───── The data ─────

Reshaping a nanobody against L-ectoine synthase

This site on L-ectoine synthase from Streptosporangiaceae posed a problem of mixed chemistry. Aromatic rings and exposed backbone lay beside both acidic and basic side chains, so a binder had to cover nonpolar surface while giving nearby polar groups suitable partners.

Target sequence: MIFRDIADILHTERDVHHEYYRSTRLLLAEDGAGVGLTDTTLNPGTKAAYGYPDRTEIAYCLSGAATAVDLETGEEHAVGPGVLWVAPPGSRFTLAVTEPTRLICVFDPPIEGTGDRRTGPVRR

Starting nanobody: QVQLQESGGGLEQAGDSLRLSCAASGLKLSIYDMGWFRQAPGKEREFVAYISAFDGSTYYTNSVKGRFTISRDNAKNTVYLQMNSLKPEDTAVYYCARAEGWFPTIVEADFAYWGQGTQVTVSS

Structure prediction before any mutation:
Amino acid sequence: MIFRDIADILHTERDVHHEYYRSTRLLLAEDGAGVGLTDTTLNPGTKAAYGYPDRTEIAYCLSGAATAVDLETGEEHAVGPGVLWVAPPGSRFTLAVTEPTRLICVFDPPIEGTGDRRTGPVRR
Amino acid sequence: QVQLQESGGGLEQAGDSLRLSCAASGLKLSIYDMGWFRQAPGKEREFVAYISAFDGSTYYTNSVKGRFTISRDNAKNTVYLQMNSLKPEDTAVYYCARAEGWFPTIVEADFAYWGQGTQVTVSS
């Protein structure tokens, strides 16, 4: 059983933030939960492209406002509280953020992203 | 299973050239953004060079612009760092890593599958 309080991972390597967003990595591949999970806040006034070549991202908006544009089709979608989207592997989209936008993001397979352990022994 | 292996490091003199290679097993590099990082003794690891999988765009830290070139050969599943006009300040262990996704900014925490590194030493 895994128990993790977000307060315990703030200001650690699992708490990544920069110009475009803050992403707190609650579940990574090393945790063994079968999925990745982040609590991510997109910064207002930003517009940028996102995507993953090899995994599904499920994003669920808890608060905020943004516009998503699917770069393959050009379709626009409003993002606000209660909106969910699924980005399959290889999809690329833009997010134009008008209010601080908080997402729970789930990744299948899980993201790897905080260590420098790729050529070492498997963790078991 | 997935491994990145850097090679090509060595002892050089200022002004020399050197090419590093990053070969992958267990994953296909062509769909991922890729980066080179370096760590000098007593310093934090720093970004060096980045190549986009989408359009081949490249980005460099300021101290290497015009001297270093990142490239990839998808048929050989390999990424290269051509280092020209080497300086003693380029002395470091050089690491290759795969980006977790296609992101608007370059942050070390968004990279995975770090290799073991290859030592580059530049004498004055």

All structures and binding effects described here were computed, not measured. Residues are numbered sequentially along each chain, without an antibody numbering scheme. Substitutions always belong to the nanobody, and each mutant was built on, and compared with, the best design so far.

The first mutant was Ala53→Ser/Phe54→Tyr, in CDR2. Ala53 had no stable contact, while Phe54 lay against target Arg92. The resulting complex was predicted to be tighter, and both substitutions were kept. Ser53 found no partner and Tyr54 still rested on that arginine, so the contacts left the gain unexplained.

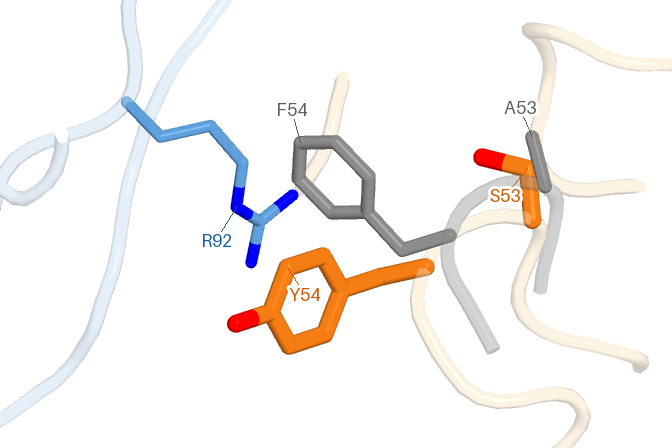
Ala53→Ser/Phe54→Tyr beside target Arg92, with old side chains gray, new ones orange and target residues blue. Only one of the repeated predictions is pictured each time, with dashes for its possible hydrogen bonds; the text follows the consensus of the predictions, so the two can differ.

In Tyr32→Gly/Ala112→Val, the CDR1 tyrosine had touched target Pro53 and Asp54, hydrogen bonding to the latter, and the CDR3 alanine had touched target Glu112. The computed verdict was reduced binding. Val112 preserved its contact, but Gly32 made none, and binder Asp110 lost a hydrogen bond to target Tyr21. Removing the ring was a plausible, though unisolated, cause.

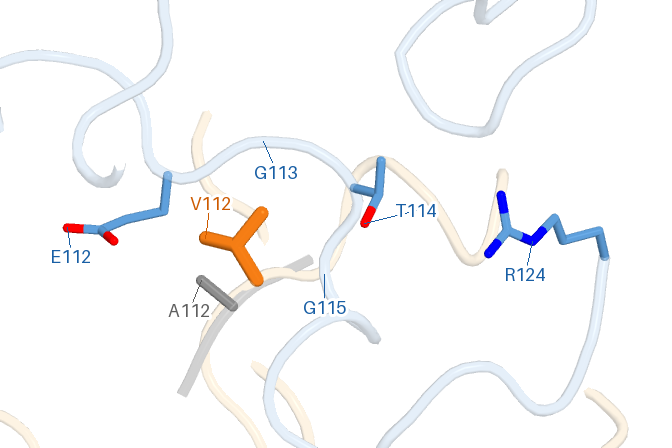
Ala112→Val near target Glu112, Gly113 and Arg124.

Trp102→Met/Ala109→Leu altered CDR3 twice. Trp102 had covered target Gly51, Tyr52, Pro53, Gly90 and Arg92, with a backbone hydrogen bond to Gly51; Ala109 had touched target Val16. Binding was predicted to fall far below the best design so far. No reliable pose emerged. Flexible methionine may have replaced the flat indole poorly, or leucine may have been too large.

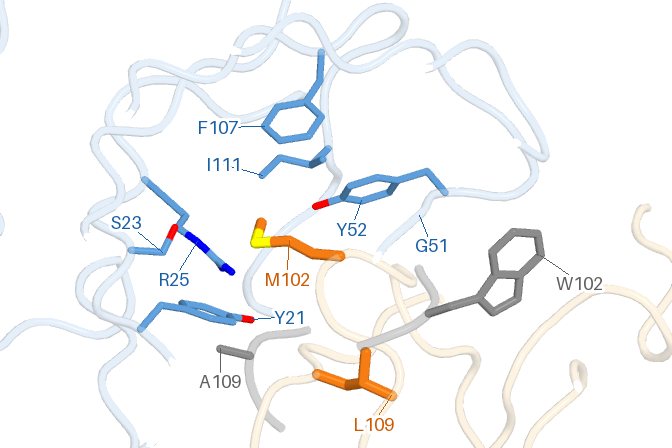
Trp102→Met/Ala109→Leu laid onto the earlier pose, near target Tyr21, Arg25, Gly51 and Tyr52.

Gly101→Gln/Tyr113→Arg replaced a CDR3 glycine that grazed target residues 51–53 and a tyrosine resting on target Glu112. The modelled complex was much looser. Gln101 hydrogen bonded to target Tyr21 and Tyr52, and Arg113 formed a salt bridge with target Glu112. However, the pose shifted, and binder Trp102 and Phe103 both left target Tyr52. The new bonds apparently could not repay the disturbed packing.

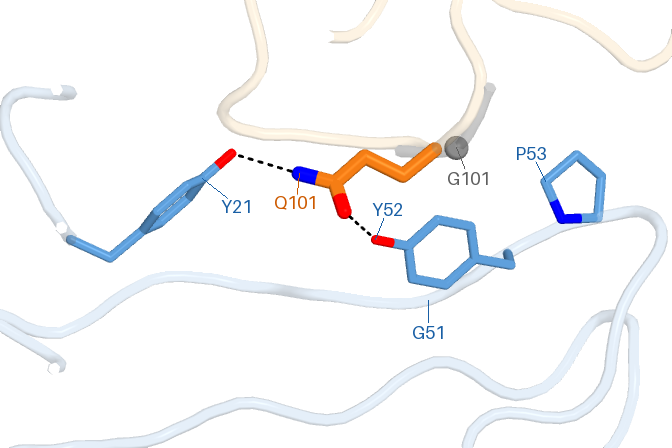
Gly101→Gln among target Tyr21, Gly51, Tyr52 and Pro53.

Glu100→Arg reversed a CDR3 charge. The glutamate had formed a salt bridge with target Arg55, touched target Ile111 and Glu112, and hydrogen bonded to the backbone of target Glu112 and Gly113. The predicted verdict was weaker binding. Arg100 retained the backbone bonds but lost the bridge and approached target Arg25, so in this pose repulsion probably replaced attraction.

─────

From the line holding "In Tyr32→Gly/Ala112→Val, the" to the line holding "Ala112→Val near target", both included, retype the entries above exactly and drop the pictures.

▶ Worked solution
In Tyr32→Gly/Ala112→Val, the CDR1 tyrosine had touched target Pro53 and Asp54, hydrogen bonding to the latter, and the CDR3 alanine had touched target Glu112. The computed verdict was reduced binding. Val112 preserved its contact, but Gly32 made none, and binder Asp110 lost a hydrogen bond to target Tyr21. Removing the ring was a plausible, though unisolated, cause.

Ala112→Val near target Glu112, Gly113 and Arg124.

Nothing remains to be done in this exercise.